最判 平成20年4月11日 ・ 刑集62巻5号1217頁

130 条住居侵入 + 21 条 1 項 + 表現の自由の限界

裁判年月日
2008-04-11
事件番号
平成17年(あ)第2652号
出典
刑集62巻5号1217頁

事案の概要

AI 要約

この概要は AI が生成した事案の把握用ノートです。
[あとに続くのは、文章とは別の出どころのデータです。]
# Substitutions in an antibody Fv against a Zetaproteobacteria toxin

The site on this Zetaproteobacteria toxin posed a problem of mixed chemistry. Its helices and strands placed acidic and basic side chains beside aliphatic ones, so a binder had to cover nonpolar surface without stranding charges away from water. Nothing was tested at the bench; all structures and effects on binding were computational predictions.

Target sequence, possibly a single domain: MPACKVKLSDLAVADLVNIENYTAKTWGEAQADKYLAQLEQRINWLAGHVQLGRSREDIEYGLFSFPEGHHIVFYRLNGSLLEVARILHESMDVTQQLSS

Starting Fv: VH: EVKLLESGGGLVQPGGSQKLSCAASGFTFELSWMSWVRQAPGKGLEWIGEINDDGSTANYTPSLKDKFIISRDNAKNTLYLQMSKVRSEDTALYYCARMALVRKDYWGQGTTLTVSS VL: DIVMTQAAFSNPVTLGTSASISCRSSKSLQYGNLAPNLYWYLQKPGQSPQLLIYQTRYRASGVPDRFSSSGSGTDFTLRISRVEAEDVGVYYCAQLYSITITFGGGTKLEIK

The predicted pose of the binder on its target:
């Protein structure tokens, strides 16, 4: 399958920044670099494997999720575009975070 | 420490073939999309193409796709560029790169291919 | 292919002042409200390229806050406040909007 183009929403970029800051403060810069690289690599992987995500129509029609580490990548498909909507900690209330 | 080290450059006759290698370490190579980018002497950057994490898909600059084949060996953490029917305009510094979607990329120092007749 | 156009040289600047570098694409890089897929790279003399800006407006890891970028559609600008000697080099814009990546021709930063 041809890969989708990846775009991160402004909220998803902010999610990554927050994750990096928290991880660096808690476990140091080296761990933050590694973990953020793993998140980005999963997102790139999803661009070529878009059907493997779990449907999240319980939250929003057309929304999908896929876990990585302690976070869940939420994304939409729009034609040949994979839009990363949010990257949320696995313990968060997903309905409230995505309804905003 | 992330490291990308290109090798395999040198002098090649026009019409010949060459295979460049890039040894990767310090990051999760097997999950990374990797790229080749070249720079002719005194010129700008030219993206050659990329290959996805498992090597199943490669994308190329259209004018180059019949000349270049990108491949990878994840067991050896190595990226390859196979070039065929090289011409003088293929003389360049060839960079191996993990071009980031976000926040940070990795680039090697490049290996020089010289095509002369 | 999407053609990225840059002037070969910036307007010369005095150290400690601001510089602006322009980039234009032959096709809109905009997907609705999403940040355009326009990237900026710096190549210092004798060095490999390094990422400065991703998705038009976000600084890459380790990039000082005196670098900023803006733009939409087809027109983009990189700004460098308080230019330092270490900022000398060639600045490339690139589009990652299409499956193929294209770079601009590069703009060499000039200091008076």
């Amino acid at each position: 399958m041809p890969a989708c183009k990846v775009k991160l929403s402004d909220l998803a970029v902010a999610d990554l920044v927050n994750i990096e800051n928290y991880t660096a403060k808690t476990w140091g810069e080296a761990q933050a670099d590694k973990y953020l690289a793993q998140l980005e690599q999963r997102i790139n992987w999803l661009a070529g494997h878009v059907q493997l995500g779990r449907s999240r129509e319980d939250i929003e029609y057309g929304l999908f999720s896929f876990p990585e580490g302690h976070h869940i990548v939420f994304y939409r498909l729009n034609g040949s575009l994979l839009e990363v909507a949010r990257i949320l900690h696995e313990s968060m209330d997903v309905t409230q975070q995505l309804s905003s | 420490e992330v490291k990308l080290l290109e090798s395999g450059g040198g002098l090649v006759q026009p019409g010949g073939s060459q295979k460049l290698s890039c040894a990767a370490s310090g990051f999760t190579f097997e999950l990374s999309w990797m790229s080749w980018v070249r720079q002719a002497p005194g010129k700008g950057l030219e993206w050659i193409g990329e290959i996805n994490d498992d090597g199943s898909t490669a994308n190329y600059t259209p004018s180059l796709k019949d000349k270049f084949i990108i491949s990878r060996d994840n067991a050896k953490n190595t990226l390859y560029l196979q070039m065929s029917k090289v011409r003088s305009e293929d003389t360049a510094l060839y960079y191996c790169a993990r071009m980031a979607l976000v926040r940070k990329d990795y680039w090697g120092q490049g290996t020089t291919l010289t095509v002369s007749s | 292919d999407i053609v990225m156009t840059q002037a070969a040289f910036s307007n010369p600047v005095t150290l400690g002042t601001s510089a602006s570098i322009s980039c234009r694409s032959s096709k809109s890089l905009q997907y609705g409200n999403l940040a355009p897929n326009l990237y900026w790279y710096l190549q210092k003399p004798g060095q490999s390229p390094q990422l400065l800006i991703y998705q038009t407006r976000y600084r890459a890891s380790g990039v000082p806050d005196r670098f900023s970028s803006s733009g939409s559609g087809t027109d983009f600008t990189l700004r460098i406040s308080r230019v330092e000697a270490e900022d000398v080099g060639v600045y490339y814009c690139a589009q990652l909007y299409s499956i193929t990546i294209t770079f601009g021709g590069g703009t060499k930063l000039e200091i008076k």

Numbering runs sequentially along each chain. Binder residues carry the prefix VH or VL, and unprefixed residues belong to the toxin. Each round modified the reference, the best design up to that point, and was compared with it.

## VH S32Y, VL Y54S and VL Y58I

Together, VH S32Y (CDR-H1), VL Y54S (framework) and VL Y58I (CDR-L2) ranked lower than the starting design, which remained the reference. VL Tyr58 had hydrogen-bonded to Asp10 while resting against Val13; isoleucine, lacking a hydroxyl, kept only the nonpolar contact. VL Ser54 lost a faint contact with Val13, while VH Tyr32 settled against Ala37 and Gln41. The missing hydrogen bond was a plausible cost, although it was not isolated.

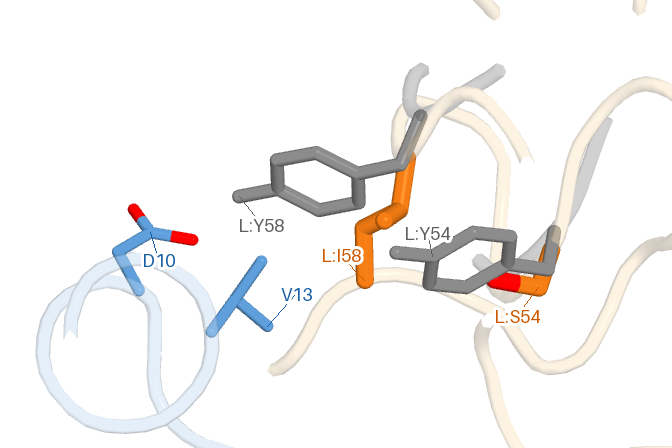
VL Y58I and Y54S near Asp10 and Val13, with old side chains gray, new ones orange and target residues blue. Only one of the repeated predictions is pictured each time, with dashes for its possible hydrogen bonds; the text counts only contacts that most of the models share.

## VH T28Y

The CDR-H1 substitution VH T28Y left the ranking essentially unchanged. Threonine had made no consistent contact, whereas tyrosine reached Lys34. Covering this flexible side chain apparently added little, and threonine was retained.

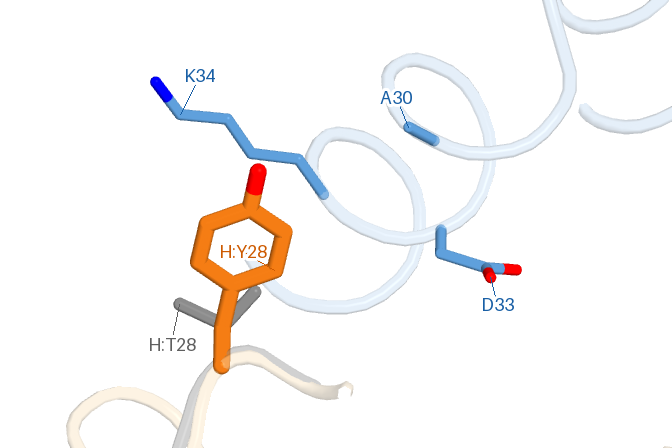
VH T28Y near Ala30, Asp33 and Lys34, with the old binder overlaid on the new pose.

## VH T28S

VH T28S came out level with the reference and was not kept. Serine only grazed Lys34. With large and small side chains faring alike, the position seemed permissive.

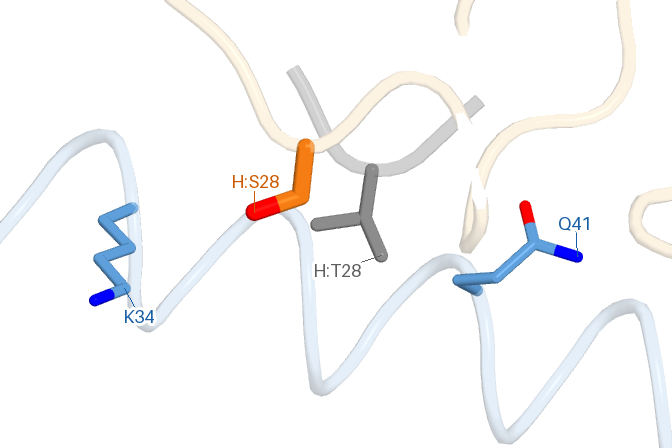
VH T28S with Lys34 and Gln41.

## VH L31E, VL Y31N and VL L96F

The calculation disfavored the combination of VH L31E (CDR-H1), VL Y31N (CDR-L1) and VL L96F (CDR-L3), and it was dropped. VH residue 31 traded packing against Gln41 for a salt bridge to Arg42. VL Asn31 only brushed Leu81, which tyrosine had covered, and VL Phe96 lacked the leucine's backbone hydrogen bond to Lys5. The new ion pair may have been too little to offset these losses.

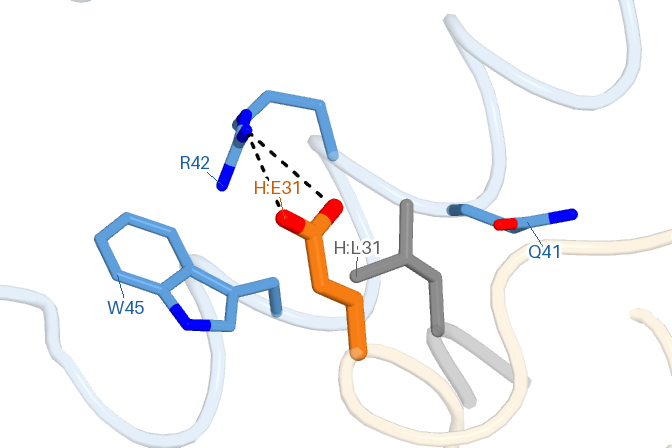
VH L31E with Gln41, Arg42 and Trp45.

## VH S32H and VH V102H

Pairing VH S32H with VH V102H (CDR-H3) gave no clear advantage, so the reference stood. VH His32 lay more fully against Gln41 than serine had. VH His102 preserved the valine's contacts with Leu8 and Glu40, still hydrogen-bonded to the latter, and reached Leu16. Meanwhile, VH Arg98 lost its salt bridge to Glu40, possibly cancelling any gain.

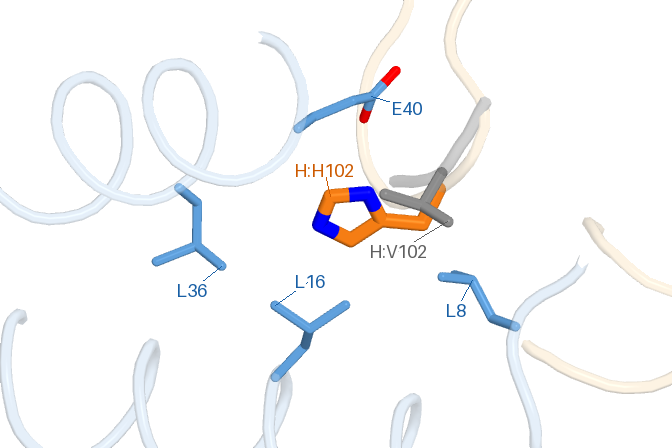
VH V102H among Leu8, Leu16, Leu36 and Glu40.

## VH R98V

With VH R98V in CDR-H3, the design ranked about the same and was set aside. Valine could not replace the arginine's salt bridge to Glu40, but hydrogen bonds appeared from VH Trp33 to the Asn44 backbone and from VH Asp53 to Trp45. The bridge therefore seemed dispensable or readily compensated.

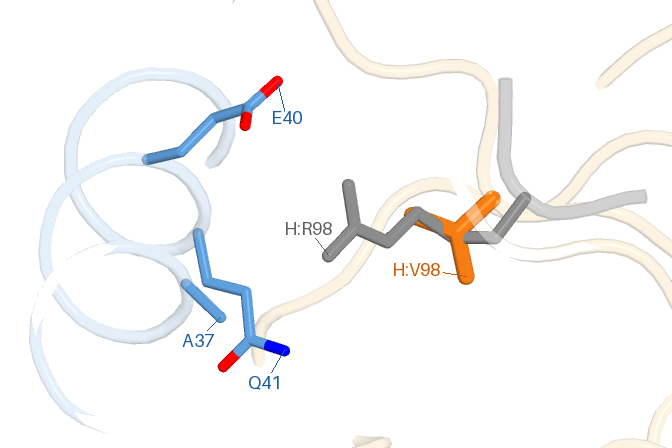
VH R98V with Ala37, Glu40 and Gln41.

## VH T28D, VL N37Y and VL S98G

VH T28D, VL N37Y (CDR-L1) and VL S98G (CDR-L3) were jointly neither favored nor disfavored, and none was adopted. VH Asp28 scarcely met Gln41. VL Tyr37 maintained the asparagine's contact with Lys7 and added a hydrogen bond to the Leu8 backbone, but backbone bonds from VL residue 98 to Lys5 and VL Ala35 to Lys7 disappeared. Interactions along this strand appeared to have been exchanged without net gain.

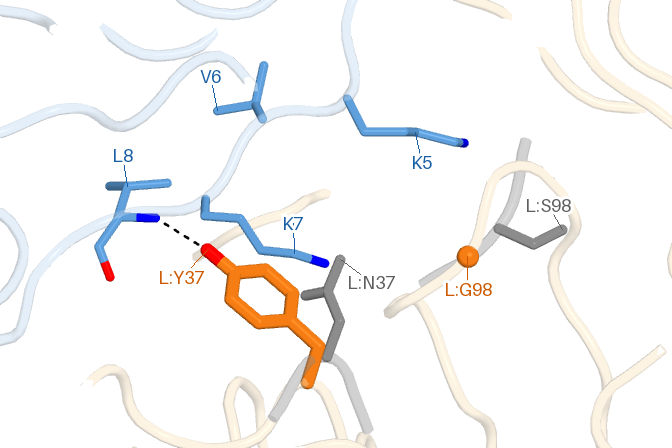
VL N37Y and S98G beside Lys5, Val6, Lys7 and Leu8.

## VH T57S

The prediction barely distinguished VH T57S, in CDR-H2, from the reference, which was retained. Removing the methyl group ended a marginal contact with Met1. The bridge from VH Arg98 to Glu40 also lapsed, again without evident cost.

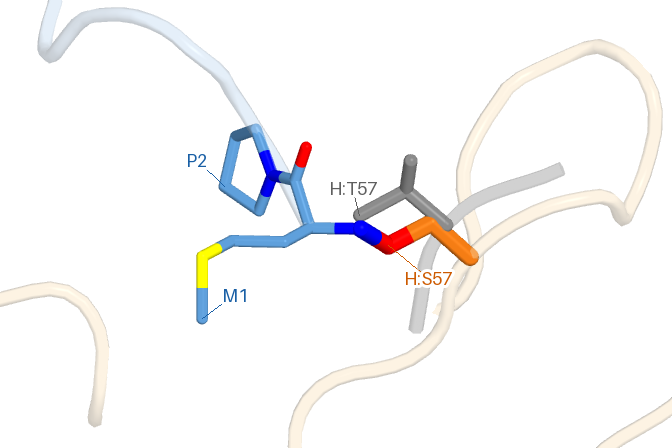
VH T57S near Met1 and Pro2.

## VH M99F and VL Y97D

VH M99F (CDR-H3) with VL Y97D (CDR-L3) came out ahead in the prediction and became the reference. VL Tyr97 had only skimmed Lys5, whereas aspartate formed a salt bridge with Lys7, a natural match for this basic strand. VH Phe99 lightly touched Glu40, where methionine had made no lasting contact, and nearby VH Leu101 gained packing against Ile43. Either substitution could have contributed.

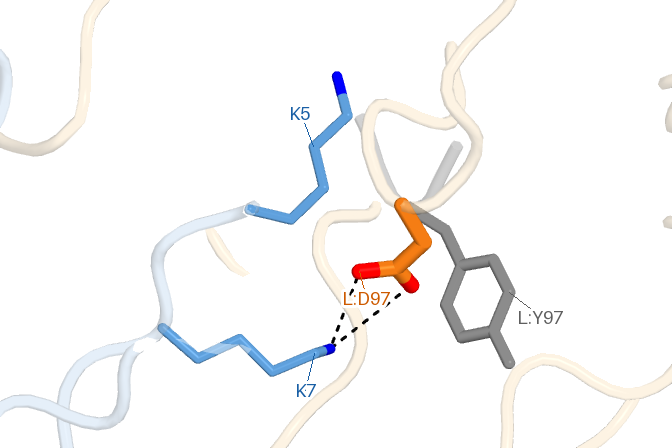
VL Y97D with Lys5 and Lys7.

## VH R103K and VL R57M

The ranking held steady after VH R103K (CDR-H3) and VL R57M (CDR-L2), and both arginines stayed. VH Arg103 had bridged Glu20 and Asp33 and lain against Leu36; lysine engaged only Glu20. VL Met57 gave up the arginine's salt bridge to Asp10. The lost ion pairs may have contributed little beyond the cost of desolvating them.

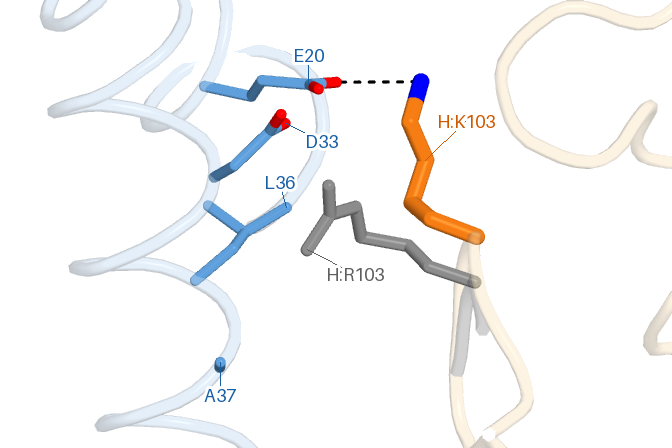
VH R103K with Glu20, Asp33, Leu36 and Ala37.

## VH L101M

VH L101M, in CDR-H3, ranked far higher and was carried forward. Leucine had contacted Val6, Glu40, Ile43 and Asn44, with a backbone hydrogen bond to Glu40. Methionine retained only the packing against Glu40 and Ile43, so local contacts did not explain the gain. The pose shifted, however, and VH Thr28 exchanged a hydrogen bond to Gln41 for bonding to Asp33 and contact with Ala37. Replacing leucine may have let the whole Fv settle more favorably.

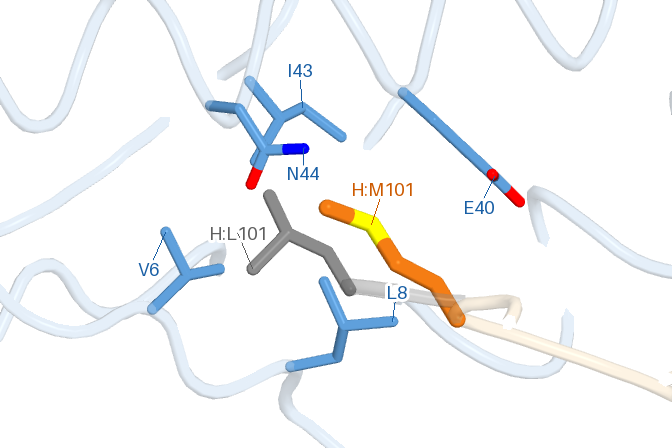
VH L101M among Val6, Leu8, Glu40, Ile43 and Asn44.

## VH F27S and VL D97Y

法的解釈や判旨の要約ではありません。 判旨・理由付けは必ず判決全文を確認してください。

立川自衛隊監視テント村の構成員が、 自衛隊のイラク派遣に反対する内容の A4 判ビラを防衛庁立川宿舎 (国が設置・自衛隊が管理する集合住宅) の各号棟の新聞受けに投函するため、 管理権者の承諾なく宿舎の敷地および 1 階出入口から各室玄関前までの共用部分に立ち入った行為が、 刑法 130 条前段 (住居侵入罪 = 「人の看守する邸宅」 への侵入) に問われた事案。 最高裁第二小法廷は、 (1) 集合住宅各号棟の 1 階出入口から各室玄関前までの部分は「人の看守する邸宅」 に当たり、被告人らの立入りは刑法 130 条前段に該当し、 法益侵害の程度が極めて軽微であるとはいえず可罰的違法性が認められる、 (2) 被告人らによる政治的意見を記載したビラの配布は 表現の自由の行使 ということができる、 (3) しかしながら、「憲法 21 条 1 項も表現の自由を絶対無制限に保障したものではなく、 公共の福祉のため必要かつ合理的な制限を是認するものであって、 たとえ思想を外部に発表するための手段であっても、 その手段が他人の権利を不当に害するようなものは許されない」、 (4) したがって、 管理権者の意思に反して宿舎の敷地に立ち入り、管理権・私生活の平穏を侵害した行為を住居侵入罪で処罰しても 21 条 1 項に違反しない、 と判示 (上告棄却、 罰金刑確定)。 司法試験・予備試験で「住居侵入罪 + 21 条 1 項 + 表現手段の限界」 論点のリーディングケース。